* _TASK GOAL_: Further down are entries; set down exactly and only the lines from the one with "User: Say what Tyr32→Glu/Asp50→Tyr" up to and including the one with "User: Does the", dropping each picture.

* _INFORMATION PROVIDED_:
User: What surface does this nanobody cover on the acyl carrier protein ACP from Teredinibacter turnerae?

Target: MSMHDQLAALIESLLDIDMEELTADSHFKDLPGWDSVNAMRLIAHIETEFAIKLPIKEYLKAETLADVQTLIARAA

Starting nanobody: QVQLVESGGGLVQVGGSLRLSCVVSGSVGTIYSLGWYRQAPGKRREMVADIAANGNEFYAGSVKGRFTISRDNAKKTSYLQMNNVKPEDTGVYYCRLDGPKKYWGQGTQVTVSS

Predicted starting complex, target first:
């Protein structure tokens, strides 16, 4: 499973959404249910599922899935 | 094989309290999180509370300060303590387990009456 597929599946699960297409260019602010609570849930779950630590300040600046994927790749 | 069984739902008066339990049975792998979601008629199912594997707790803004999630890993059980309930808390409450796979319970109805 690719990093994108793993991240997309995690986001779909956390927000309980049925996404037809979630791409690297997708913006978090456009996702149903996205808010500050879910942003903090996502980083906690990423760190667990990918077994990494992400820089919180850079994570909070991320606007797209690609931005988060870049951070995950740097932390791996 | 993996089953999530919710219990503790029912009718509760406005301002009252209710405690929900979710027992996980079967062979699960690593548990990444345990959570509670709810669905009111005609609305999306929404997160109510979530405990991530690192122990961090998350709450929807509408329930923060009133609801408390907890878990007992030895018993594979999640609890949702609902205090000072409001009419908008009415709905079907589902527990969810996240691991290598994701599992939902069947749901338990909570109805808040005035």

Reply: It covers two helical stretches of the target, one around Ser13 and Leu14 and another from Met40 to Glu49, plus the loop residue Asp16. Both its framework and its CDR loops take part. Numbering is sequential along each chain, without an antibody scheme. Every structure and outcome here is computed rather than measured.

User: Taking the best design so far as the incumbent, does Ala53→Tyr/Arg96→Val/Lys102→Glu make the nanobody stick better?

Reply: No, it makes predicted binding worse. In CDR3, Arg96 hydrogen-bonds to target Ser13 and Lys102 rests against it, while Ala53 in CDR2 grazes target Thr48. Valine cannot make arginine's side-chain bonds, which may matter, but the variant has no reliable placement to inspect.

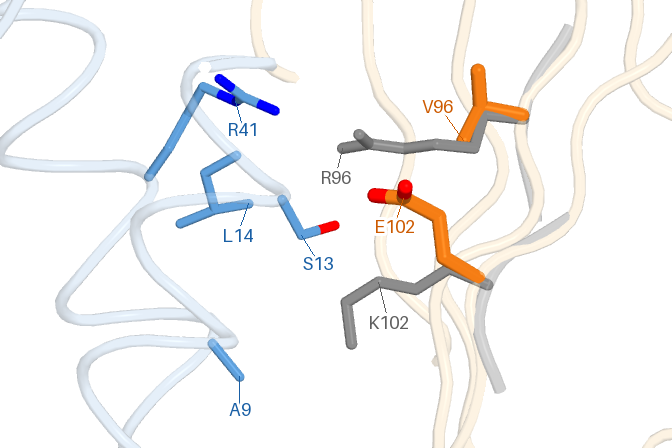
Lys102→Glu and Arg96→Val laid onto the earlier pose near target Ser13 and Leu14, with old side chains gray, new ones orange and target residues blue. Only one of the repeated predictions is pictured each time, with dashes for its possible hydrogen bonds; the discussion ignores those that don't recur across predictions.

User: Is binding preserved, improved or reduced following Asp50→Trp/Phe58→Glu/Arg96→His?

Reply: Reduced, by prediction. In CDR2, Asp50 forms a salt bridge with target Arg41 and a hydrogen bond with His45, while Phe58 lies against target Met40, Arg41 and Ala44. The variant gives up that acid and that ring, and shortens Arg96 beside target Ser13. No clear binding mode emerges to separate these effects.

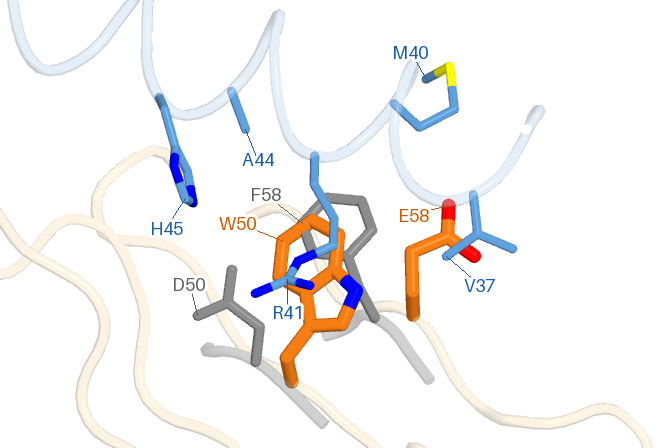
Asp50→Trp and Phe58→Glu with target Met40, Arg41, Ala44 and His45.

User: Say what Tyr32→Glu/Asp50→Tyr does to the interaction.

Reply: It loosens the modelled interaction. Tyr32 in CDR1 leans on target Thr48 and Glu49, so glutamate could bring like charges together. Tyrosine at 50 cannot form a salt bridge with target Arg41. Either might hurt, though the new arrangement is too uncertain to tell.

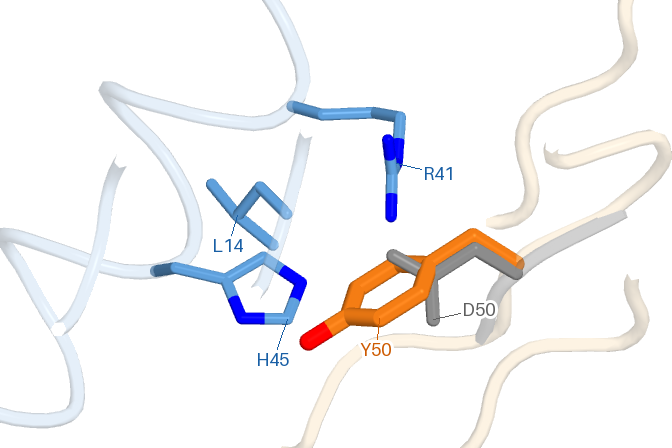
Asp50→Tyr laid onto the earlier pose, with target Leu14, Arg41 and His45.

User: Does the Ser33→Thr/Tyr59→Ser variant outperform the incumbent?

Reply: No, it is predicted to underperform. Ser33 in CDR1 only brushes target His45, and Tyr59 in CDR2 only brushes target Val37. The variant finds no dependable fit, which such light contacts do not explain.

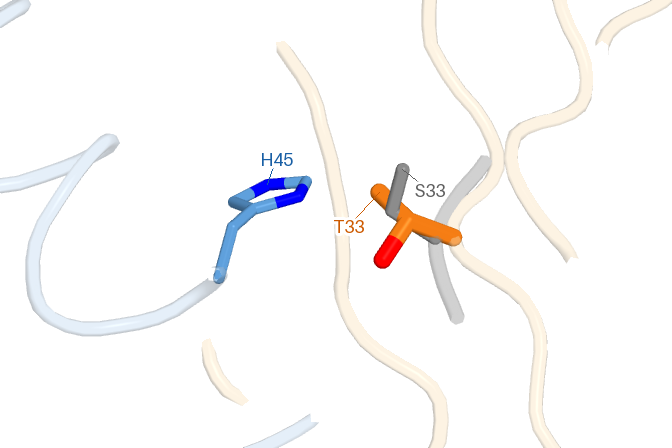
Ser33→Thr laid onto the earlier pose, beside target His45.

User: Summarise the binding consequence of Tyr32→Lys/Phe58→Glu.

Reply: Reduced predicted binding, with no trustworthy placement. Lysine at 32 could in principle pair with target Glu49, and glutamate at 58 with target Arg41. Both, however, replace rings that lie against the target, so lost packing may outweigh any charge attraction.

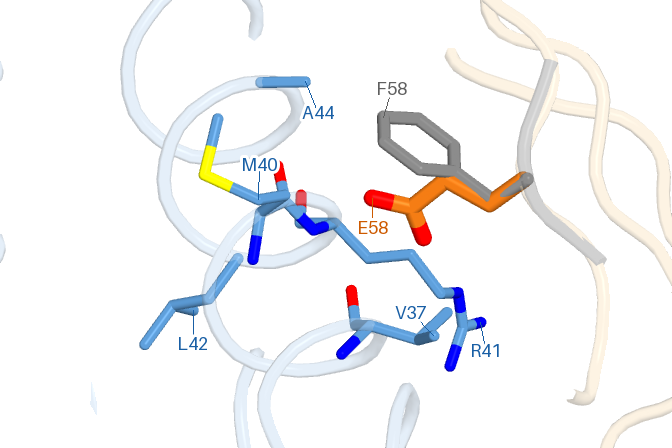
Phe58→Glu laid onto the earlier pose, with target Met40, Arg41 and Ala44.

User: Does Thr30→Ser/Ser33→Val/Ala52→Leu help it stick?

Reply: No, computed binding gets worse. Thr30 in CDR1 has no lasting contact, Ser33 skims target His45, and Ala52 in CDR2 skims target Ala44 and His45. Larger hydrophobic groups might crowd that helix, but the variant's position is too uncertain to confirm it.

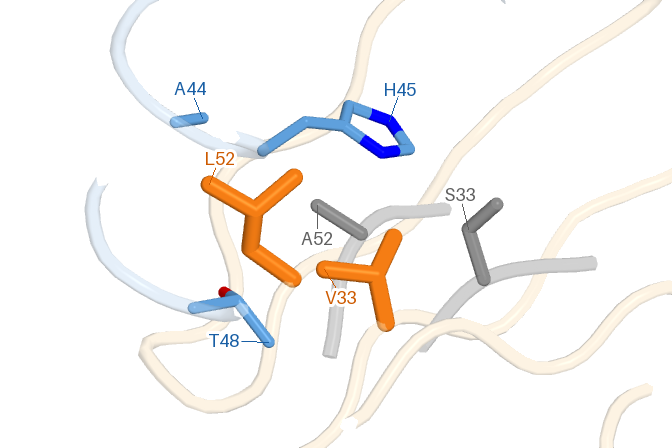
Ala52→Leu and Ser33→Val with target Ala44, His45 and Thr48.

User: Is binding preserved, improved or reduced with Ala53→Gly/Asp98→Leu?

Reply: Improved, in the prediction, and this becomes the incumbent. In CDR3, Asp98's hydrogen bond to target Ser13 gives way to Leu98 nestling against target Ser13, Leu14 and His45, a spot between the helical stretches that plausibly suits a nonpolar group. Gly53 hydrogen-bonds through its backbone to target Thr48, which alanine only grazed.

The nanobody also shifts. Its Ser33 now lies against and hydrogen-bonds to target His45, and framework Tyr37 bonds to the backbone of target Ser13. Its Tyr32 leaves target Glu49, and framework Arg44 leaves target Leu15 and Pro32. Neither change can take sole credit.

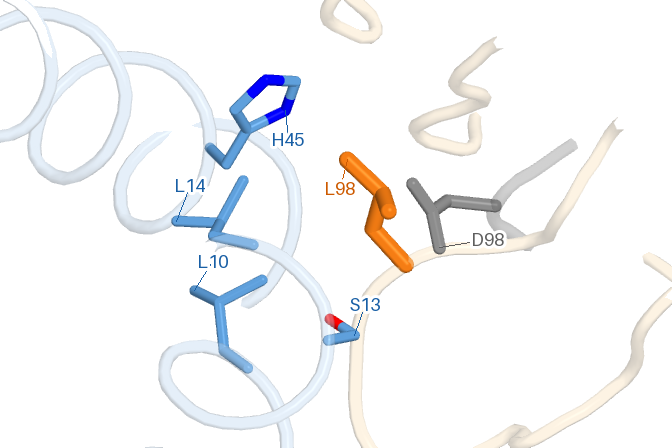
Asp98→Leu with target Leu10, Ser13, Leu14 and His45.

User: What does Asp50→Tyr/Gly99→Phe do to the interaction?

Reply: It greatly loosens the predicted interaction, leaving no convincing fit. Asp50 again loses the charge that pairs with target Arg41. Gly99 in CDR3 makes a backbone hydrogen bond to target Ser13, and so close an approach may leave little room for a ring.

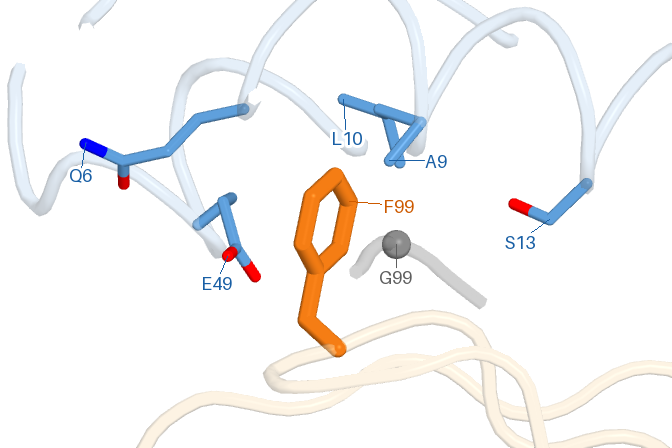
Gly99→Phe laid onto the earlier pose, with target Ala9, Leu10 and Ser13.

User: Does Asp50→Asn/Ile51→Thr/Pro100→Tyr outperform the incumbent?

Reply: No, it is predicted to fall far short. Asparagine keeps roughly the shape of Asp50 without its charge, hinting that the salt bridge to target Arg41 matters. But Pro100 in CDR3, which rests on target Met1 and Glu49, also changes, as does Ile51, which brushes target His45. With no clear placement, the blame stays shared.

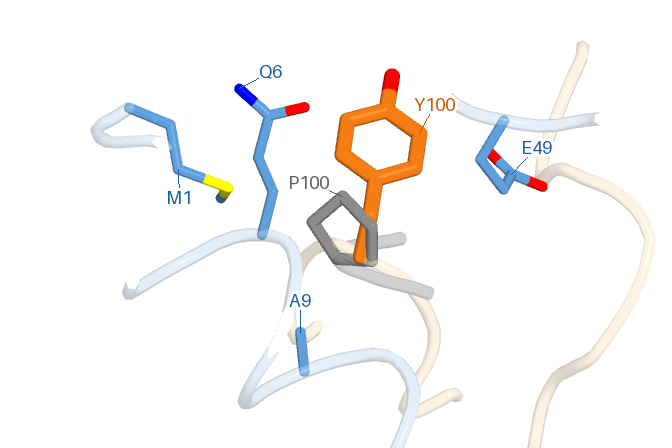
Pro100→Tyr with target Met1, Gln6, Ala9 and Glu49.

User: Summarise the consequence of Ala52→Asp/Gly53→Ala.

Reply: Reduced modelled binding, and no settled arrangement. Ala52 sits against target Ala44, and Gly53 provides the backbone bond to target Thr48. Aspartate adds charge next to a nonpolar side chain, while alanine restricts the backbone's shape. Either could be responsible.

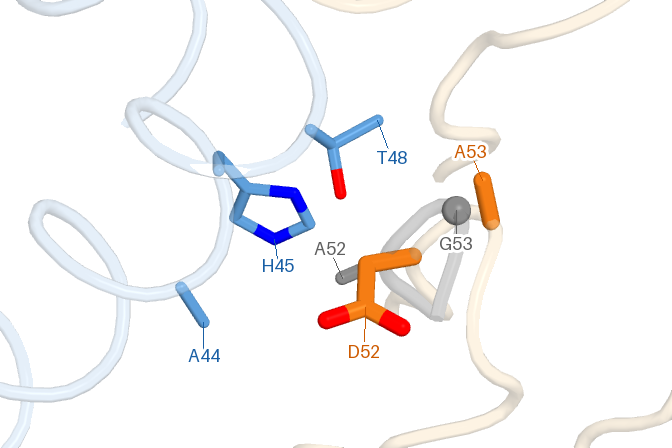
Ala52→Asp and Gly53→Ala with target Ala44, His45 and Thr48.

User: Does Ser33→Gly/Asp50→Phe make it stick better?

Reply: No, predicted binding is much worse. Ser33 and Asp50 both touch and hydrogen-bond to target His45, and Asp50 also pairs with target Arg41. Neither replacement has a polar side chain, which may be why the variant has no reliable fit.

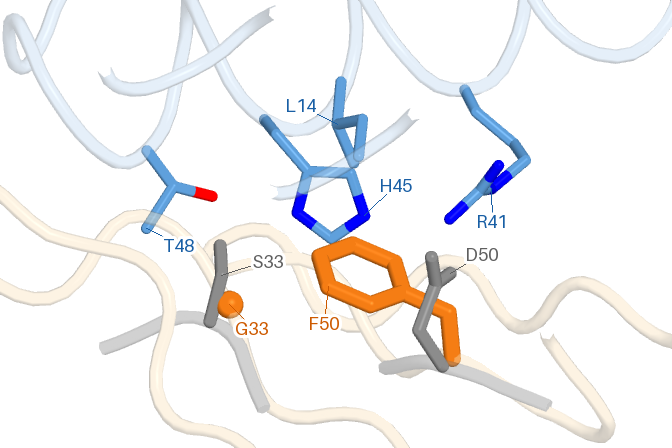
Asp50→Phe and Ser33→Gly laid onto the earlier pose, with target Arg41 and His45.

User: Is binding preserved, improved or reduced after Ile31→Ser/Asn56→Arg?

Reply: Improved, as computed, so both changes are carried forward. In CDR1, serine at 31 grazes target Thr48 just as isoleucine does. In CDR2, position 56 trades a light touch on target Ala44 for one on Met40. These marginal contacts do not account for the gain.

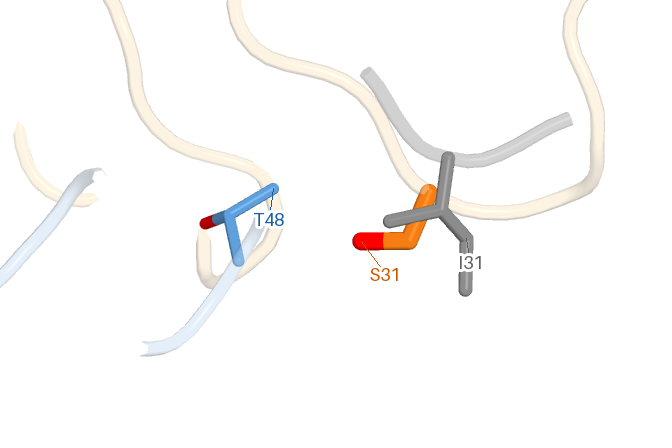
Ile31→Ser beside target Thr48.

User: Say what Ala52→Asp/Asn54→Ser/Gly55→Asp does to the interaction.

--

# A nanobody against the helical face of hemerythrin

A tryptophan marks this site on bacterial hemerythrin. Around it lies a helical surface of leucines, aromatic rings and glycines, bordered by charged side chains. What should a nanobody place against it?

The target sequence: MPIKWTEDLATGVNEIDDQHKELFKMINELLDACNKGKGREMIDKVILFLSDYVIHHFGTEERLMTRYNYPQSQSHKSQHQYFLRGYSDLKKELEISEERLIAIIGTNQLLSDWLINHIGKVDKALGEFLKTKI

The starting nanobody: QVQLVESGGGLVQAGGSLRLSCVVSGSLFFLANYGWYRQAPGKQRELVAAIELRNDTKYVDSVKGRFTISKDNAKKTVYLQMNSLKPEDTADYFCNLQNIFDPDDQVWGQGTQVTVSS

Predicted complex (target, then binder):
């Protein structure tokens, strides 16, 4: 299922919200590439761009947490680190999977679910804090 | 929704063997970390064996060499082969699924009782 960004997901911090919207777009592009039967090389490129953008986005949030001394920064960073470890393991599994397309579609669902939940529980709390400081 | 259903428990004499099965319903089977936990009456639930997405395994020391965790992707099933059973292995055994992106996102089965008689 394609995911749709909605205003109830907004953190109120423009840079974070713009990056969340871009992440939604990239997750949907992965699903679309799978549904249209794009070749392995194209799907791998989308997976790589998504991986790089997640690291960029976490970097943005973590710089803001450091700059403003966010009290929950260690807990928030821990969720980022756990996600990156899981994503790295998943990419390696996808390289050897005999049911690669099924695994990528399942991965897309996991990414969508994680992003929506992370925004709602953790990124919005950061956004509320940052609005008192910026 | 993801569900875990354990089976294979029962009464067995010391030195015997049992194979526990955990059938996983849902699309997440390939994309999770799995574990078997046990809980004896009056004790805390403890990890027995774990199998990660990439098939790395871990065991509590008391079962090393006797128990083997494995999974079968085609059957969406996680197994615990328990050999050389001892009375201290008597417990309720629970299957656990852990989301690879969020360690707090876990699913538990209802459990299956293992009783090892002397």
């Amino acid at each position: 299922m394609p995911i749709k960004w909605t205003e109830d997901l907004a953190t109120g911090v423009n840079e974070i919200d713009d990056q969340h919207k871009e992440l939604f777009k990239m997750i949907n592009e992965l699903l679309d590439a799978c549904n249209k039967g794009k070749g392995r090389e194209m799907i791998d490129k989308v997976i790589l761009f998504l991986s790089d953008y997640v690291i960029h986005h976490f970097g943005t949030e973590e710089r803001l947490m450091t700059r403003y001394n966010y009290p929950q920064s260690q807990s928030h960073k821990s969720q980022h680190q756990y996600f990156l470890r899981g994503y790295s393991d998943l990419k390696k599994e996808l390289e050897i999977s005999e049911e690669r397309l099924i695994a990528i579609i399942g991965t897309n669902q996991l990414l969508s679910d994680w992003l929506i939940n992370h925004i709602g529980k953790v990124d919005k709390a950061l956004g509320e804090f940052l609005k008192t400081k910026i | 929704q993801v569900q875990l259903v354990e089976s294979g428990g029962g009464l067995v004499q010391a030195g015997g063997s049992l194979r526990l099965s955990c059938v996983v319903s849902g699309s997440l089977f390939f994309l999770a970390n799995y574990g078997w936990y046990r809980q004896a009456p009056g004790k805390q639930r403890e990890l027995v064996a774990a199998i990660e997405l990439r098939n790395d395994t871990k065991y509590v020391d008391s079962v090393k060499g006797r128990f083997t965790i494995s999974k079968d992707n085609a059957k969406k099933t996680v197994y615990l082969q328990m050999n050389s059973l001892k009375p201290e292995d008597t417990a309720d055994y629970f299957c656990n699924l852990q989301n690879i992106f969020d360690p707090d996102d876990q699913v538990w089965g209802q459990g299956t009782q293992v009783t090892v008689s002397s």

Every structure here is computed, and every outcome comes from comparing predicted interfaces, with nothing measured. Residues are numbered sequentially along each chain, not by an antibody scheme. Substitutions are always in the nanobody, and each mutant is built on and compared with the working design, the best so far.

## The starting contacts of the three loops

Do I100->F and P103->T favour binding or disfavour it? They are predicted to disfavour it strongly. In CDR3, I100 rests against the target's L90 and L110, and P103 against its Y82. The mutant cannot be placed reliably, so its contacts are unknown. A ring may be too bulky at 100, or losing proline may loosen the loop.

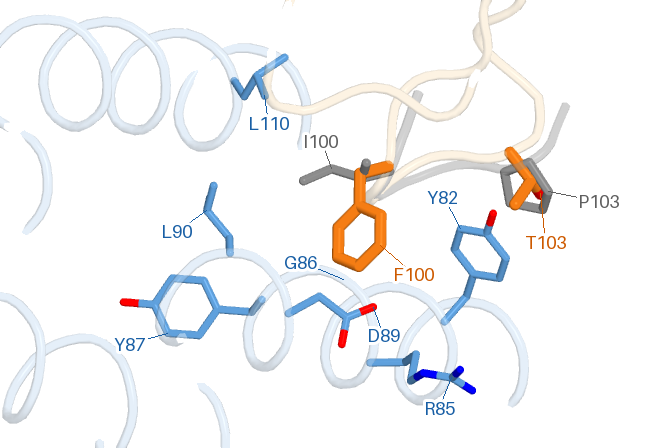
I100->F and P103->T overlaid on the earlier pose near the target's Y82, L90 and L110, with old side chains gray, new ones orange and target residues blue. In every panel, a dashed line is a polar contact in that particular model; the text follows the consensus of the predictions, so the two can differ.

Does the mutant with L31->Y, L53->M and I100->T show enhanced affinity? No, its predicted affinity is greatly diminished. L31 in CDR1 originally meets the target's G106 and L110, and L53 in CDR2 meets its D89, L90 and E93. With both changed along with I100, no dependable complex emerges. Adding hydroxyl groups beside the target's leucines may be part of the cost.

* _ANSWER SECTION_:
User: Say what Tyr32→Glu/Asp50→Tyr does to the interaction.

Reply: It loosens the modelled interaction. Tyr32 in CDR1 leans on target Thr48 and Glu49, so glutamate could bring like charges together. Tyrosine at 50 cannot form a salt bridge with target Arg41. Either might hurt, though the new arrangement is too uncertain to tell.

Asp50→Tyr laid onto the earlier pose, with target Leu14, Arg41 and His45.

User: Does the Ser33→Thr/Tyr59→Ser variant outperform the incumbent?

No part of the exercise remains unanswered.